A) 3.1: Calculations and reasoning; 3.2: Percentage calculation; 3.3: Brief explanation of effect on AgCrO4 solubility.
B) 3.1: No calculations or reasoning; 3.2: No percentage calculation; 3.3: No explanation.
C) 3.1: Calculations and reasoning; 3.2: No percentage calculation; 3.3: Brief explanation of effect on AgCrO4 solubility.
D) 3.1: No calculations or reasoning; 3.2: Percentage calculation; 3.3: Brief explanation of effect on AgCrO4 solubility.

Answer 1

AgBr precipitates first because its Ksp value is smaller than Ag2CrO4. The percentage of Br- that remains in solution when Ag2CrO4 starts to precipitate can be calculated. The solubility of AgCrO4 decreases when a few drops of ammonium chromate are added to the solution.

Step-by-step explanation:

The salt that forms at the lower [Ag+] precipitates first. In this case, AgBr will precipitate first because its Ksp value is smaller than that of Ag2CrO4. To calculate the concentration of Ag+ at which AgBr begins to precipitate, we set up an equilibrium expression using the Ksp value: Ksp = [Ag+][Br-]. Since we know the concentration of Br- is 0.050 M, we can rearrange the equation to solve for [Ag+]: [Ag+] = Ksp/ [Br-]. Plugging in the values for Ksp and [Br-], we find that [Ag+] = (5.0 × 10^-13) / (0.050) = 1.0 × 10^-11 M.

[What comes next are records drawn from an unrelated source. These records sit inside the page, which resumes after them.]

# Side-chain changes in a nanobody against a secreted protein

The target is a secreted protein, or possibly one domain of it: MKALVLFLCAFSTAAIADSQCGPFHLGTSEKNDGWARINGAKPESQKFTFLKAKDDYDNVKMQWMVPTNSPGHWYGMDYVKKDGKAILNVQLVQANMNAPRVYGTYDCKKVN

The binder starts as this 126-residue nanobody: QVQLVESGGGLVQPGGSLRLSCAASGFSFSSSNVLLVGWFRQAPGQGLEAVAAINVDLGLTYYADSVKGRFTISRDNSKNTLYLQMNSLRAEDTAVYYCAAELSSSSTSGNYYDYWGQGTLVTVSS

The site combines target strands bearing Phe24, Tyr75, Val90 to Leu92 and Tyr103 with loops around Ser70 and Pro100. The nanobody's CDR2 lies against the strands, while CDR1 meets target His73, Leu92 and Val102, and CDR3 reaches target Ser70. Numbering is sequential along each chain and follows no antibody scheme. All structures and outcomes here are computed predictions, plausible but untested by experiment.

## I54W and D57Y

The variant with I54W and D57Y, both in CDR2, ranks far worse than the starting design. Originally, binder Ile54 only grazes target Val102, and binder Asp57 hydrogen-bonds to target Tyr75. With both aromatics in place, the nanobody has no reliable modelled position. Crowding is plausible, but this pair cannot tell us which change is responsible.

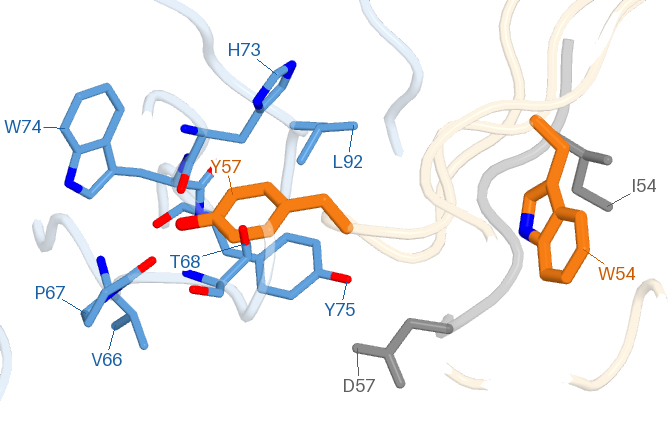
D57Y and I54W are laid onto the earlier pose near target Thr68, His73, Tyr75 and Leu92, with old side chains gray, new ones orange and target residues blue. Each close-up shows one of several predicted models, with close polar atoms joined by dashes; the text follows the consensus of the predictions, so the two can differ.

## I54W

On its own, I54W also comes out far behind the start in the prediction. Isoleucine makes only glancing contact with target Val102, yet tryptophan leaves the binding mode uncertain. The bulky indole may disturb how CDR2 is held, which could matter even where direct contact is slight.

To determine the percentage of Br- that remains in solution when Ag2CrO4 starts to precipitate, we need to find the concentration of Ag+ at that point. Since Ag2CrO4 is a more soluble compound than AgBr, it will precipitate later. Therefore, the concentration of [Ag+] at the point of Ag2CrO4 precipitation will be higher than 1.0 × 10^-11 M. To calculate the percentage of Br- that remains in solution, we can use the formula: % Br- remaining = [(initial [Br-]) - (concentration of [Br-] at Ag2CrO4 precipitation)] / (initial [Br-]) × 100%. Plugging in the values, we get: % Br- remaining = [(0.050) - (1.0 × 10^-11)] / (0.050) × 100%.

The addition of ammonium chromate can affect the solubility of AgCrO4. Ammonium chromate is a source of CrO4^2-, which is the anion in the precipitate AgCrO4. When the concentration of CrO4^2- increases, the solubility of AgCrO4 will decrease according to Le Chatelier's principle. Therefore, the solubility of AgCrO4 will decrease when a few drops of ammonium chromate are added to the solution containing the salts.